While the opportunities are growing, there are still challenges to deriving meaning from multiple data points — the most prevalent being mobile location data privacy. Many brands will still require the use of an opt-in and many consumers are wary about brands tracking them through the aisles of their brick-and-mortar locations. Furthermore, cross–device tracking and attribution remains a fixed challenge that doesn’t seem to be progressing anytime soon.
While challenges exist, there are still opportunities to get intelligent about how you track your customers, and how to analyze the information into a meaningful and strategic experience for them. Here are my top suggestions for getting a little smarter about how to gain insight into your intender actions, and their potential actions, that will help you get started in this new world of mobile-location based advertising.
- If you have a retail-based mobile app, ensure the tracking exists within the app in order to geo-locate a user (with an opt-in allow from them) when they are in a specific location.
- Test your way through retail location tracking by installing beacon technology to interact with your native mobile app while shoppers are in-store. Tracking shopper traffic through your aisles is a great way to learn whether there are specific patterns you can take advantage of with specific audience segments.
- Offer up rewards or recognition for those shoppers who opt in and use the mobile app and beacon-response technology in-store as a way to continue to garner insight into their behaviors and habits.
- Test location-based search advertising and begin to build up data on your audiences who conduct local searches, and then take a secondary action like going to your mobile commerce site and convert into a sale.

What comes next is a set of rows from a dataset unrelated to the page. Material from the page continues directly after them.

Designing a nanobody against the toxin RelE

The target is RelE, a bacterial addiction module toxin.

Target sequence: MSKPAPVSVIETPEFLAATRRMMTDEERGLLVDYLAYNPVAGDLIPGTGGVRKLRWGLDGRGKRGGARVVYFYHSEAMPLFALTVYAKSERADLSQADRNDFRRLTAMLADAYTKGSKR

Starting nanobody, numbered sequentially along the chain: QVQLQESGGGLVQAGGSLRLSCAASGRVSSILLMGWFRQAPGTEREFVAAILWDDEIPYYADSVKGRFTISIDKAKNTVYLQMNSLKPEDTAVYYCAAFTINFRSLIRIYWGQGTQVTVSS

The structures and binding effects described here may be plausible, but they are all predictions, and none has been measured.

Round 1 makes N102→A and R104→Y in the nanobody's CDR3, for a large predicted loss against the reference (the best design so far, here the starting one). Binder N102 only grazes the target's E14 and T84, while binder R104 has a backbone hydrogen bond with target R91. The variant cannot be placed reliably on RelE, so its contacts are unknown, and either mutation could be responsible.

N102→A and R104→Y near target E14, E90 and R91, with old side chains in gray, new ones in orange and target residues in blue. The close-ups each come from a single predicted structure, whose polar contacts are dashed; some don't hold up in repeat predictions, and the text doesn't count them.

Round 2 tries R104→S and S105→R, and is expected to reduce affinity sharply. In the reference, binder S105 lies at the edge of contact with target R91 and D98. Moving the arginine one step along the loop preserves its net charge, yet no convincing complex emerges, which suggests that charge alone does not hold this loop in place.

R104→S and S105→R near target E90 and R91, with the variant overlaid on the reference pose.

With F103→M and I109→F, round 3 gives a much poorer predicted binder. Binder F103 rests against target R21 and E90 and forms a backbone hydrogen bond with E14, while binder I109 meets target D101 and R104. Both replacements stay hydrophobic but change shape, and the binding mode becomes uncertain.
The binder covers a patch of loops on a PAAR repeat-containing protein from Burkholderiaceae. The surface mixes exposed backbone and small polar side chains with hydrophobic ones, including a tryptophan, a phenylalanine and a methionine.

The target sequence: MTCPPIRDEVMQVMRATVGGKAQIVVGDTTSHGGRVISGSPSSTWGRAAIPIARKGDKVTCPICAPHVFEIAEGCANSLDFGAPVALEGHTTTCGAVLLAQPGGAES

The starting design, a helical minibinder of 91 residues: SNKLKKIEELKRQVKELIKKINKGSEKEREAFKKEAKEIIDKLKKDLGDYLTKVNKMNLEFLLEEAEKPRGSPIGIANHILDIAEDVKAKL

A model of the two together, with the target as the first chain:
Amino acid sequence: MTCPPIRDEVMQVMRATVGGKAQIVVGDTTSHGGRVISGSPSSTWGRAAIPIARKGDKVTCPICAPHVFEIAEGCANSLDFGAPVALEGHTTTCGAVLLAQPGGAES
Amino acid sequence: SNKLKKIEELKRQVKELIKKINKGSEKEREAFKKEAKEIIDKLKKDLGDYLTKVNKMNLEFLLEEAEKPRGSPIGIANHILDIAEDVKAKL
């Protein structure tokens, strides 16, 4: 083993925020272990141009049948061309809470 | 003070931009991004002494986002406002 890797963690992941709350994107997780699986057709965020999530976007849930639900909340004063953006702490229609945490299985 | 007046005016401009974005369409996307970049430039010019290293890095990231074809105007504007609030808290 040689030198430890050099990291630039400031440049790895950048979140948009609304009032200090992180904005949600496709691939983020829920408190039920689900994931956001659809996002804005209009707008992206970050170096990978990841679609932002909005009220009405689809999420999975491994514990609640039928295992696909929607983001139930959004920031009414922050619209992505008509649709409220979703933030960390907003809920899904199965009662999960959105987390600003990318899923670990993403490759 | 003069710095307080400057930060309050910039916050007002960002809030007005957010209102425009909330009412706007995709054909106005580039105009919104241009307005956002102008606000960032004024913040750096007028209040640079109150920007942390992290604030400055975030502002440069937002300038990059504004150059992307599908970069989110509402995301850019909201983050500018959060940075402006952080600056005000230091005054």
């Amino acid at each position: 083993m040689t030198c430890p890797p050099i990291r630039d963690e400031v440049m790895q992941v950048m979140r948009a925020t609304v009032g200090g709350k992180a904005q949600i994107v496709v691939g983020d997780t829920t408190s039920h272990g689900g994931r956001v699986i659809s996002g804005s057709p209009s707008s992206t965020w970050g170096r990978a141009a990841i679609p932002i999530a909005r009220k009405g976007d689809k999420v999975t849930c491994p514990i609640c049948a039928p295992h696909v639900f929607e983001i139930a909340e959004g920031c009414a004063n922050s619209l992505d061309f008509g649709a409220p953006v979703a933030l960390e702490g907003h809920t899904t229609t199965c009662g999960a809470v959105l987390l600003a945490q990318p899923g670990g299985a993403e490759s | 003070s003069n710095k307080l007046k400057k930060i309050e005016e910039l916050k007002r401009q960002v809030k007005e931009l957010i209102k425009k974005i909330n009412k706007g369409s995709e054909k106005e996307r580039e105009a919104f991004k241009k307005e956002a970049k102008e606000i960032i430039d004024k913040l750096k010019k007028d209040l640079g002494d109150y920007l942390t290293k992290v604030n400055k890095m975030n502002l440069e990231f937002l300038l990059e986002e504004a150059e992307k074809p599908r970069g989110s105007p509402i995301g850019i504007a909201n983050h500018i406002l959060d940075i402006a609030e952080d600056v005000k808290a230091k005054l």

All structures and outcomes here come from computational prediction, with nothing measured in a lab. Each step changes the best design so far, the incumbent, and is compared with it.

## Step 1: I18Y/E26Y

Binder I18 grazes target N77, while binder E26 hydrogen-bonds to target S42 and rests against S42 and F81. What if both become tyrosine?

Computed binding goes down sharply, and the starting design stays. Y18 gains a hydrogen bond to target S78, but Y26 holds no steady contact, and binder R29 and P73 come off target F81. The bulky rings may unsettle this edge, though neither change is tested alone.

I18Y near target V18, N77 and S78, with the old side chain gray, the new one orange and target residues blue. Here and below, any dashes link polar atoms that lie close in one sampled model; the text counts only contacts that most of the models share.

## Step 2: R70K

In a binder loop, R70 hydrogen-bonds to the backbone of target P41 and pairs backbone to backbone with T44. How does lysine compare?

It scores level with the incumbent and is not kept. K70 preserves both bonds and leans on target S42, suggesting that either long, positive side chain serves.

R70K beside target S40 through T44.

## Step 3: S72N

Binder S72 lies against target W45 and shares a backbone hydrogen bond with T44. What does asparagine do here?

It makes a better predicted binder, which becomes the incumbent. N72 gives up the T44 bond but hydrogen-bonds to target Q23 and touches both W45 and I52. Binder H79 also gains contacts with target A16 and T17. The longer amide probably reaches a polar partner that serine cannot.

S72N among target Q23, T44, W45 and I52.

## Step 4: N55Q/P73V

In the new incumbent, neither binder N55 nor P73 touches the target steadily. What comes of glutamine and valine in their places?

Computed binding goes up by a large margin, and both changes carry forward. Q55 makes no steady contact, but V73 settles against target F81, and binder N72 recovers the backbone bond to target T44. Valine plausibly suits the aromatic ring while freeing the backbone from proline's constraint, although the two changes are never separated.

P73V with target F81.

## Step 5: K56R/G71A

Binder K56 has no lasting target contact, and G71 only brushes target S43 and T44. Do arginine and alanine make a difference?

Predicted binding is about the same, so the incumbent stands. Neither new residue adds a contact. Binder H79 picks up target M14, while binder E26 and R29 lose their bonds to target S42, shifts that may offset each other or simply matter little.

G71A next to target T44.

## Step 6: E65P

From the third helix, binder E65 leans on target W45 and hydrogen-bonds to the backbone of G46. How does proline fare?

- Combine your disparate data points into a data management platform so that you can tie all of the points together and begin to take a holistic look into your audiences and look for patterns in the data.
- Work hand-in-hand with a data scientist to analyze data inputs, and generate insights and foresight into your audience behaviors in order to keep an efficient marketing strategy.
Of course, the center of any sound strategy needs to be the audience, and we should all work to ensure that all of this information ladders up to creating enhanced and meaningful experiences for consumers.
Given that there will always be some new technology disrupting the landscape, we need to make sure we never stop working to humanize our relationship with data.
Kayla Green is director of digital strategy at Saatchi & Saatchi Los Angeles.